## Problem to work on
Among the lines below, count those containing the word "dioxygenase". Give the number only.

Stored items
------

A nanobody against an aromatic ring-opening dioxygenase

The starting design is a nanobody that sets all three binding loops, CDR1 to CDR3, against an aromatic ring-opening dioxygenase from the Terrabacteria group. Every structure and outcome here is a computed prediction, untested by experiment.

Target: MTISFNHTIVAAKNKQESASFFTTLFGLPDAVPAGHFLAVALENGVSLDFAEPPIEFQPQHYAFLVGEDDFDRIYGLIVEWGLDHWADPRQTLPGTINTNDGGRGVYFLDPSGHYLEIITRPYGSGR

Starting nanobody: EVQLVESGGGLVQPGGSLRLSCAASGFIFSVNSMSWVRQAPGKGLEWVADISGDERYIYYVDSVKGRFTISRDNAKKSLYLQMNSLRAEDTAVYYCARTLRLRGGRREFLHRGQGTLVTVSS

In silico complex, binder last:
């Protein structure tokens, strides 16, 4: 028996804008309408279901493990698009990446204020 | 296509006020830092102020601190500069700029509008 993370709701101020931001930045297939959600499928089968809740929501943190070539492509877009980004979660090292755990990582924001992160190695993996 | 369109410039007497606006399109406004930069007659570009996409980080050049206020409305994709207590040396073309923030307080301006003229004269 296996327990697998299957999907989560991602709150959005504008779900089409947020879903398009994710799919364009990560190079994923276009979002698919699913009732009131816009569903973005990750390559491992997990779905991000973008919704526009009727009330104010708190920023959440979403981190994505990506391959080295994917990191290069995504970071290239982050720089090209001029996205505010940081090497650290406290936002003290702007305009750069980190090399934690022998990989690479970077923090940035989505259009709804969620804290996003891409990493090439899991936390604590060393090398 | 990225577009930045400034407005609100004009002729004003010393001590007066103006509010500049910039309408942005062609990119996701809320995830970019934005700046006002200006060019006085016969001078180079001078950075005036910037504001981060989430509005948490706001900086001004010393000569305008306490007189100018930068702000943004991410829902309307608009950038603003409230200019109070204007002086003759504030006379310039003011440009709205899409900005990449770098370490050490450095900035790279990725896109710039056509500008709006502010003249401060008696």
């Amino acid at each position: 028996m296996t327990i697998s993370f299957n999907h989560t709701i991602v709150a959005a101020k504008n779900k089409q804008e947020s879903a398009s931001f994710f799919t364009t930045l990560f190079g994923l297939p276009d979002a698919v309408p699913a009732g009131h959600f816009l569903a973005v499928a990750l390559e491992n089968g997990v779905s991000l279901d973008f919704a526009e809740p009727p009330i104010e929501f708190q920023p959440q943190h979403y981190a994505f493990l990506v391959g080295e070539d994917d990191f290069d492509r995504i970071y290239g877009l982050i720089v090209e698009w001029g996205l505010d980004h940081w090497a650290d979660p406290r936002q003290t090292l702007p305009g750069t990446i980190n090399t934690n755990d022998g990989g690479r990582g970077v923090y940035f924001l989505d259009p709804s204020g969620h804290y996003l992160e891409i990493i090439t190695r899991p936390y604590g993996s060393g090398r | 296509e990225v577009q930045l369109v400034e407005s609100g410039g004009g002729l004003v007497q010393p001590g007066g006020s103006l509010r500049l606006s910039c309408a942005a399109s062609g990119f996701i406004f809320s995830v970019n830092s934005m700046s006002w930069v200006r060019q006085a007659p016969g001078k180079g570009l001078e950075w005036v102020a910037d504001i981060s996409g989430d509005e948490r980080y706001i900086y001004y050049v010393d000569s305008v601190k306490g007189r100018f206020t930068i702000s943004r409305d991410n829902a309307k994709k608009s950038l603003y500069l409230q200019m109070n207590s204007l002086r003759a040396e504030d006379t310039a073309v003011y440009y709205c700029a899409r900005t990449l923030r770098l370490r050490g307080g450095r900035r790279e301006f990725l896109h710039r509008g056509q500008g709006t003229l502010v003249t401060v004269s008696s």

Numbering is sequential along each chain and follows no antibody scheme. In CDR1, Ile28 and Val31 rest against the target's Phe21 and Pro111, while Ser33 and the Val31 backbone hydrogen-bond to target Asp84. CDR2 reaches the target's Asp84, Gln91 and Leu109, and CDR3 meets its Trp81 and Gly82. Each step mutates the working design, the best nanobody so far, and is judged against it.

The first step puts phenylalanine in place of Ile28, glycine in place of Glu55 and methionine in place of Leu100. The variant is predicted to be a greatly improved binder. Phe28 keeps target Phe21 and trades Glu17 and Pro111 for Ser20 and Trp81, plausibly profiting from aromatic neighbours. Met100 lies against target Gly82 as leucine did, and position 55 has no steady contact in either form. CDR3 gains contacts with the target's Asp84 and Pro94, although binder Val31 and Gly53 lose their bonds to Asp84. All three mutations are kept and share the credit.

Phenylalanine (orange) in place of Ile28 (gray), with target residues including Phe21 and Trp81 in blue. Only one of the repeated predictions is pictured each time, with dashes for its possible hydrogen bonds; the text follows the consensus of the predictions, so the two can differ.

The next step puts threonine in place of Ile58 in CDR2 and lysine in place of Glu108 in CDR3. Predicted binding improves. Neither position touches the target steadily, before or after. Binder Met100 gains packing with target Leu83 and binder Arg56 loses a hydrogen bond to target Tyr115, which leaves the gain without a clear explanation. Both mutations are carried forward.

------

## Task answer
2